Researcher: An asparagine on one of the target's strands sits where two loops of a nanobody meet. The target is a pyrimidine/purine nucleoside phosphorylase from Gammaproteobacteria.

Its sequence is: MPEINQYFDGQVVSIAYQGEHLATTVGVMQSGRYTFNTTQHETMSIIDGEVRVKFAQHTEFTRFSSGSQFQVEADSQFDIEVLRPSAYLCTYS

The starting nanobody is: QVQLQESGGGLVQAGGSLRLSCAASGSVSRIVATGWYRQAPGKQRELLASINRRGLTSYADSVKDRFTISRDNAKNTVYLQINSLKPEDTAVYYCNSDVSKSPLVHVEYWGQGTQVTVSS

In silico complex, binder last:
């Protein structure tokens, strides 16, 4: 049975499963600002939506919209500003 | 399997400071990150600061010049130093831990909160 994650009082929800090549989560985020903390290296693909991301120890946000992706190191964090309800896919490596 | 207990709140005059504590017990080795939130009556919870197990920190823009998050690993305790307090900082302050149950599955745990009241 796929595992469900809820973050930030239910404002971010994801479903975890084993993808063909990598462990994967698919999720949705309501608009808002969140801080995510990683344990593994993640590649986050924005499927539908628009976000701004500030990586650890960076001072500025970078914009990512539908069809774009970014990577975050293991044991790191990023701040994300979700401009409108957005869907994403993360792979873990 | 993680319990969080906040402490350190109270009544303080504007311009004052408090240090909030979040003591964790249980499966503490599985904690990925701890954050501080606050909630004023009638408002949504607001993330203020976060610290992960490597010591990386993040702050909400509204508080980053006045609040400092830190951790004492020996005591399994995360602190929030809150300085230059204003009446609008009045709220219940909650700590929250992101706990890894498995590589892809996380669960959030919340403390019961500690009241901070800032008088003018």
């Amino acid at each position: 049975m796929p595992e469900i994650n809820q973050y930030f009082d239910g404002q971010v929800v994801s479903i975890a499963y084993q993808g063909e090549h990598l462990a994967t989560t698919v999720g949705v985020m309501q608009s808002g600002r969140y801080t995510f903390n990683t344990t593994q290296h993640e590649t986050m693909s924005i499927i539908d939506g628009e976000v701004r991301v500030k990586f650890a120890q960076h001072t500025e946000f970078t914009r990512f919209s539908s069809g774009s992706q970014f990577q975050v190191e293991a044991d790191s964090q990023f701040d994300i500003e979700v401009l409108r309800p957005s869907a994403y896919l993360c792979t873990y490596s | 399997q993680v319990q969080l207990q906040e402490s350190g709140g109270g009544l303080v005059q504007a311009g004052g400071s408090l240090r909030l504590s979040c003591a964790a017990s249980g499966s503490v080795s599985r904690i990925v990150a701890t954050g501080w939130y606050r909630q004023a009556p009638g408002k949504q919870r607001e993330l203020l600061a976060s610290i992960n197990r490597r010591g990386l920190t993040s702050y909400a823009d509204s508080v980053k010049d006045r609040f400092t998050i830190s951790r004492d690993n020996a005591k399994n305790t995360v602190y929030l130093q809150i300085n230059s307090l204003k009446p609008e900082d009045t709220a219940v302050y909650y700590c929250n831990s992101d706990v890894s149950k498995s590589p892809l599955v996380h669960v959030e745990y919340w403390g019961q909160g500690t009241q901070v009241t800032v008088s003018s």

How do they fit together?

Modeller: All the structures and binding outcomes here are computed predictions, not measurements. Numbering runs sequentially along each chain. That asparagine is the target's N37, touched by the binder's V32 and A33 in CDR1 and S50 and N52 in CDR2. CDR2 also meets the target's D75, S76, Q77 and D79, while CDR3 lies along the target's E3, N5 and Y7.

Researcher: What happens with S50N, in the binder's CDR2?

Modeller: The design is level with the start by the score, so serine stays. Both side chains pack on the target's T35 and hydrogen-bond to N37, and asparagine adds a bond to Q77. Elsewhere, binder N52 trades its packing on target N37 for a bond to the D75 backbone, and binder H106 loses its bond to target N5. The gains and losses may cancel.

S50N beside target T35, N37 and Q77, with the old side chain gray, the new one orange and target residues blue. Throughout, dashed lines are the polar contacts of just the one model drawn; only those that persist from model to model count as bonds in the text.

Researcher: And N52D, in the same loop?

TASK ITEM:
Each and every entry needs to be repeated exactly.

SOLUTION BELOW:
Researcher: An asparagine on one of the target's strands sits where two loops of a nanobody meet. The target is a pyrimidine/purine nucleoside phosphorylase from Gammaproteobacteria.

Its sequence is: MPEINQYFDGQVVSIAYQGEHLATTVGVMQSGRYTFNTTQHETMSIIDGEVRVKFAQHTEFTRFSSGSQFQVEADSQFDIEVLRPSAYLCTYS

The starting nanobody is: QVQLQESGGGLVQAGGSLRLSCAASGSVSRIVATGWYRQAPGKQRELLASINRRGLTSYADSVKDRFTISRDNAKNTVYLQINSLKPEDTAVYYCNSDVSKSPLVHVEYWGQGTQVTVSS

In silico complex, binder last:
């Protein structure tokens, strides 16, 4: 049975499963600002939506919209500003 | 399997400071990150600061010049130093831990909160 994650009082929800090549989560985020903390290296693909991301120890946000992706190191964090309800896919490596 | 207990709140005059504590017990080795939130009556919870197990920190823009998050690993305790307090900082302050149950599955745990009241 796929595992469900809820973050930030239910404002971010994801479903975890084993993808063909990598462990994967698919999720949705309501608009808002969140801080995510990683344990593994993640590649986050924005499927539908628009976000701004500030990586650890960076001072500025970078914009990512539908069809774009970014990577975050293991044991790191990023701040994300979700401009409108957005869907994403993360792979873990 | 993680319990969080906040402490350190109270009544303080504007311009004052408090240090909030979040003591964790249980499966503490599985904690990925701890954050501080606050909630004023009638408002949504607001993330203020976060610290992960490597010591990386993040702050909400509204508080980053006045609040400092830190951790004492020996005591399994995360602190929030809150300085230059204003009446609008009045709220219940909650700590929250992101706990890894498995590589892809996380669960959030919340403390019961500690009241901070800032008088003018």
């Amino acid at each position: 049975m796929p595992e469900i994650n809820q973050y930030f009082d239910g404002q971010v929800v994801s479903i975890a499963y084993q993808g063909e090549h990598l462990a994967t989560t698919v999720g949705v985020m309501q608009s808002g600002r969140y801080t995510f903390n990683t344990t593994q290296h993640e590649t986050m693909s924005i499927i539908d939506g628009e976000v701004r991301v500030k990586f650890a120890q960076h001072t500025e946000f970078t914009r990512f919209s539908s069809g774009s992706q970014f990577q975050v190191e293991a044991d790191s964090q990023f701040d994300i500003e979700v401009l409108r309800p957005s869907a994403y896919l993360c792979t873990y490596s | 399997q993680v319990q969080l207990q906040e402490s350190g709140g109270g009544l303080v005059q504007a311009g004052g400071s408090l240090r909030l504590s979040c003591a964790a017990s249980g499966s503490v080795s599985r904690i990925v990150a701890t954050g501080w939130y606050r909630q004023a009556p009638g408002k949504q919870r607001e993330l203020l600061a976060s610290i992960n197990r490597r010591g990386l920190t993040s702050y909400a823009d509204s508080v980053k010049d006045r609040f400092t998050i830190s951790r004492d690993n020996a005591k399994n305790t995360v602190y929030l130093q809150i300085n230059s307090l204003k009446p609008e900082d009045t709220a219940v302050y909650y700590c929250n831990s992101d706990v890894s149950k498995s590589p892809l599955v996380h669960v959030e745990y919340w403390g019961q909160g500690t009241q901070v009241t800032v008088s003018s």

How do they fit together?

Modeller: All the structures and binding outcomes here are computed predictions, not measurements. Numbering runs sequentially along each chain. That asparagine is the target's N37, touched by the binder's V32 and A33 in CDR1 and S50 and N52 in CDR2. CDR2 also meets the target's D75, S76, Q77 and D79, while CDR3 lies along the target's E3, N5 and Y7.

Researcher: What happens with S50N, in the binder's CDR2?

Modeller: The design is level with the start by the score, so serine stays. Both side chains pack on the target's T35 and hydrogen-bond to N37, and asparagine adds a bond to Q77. Elsewhere, binder N52 trades its packing on target N37 for a bond to the D75 backbone, and binder H106 loses its bond to target N5. The gains and losses may cancel.

S50N beside target T35, N37 and Q77, with the old side chain gray, the new one orange and target residues blue. Throughout, dashed lines are the polar contacts of just the one model drawn; only those that persist from model to model count as bonds in the text.

Researcher: And N52D, in the same loop?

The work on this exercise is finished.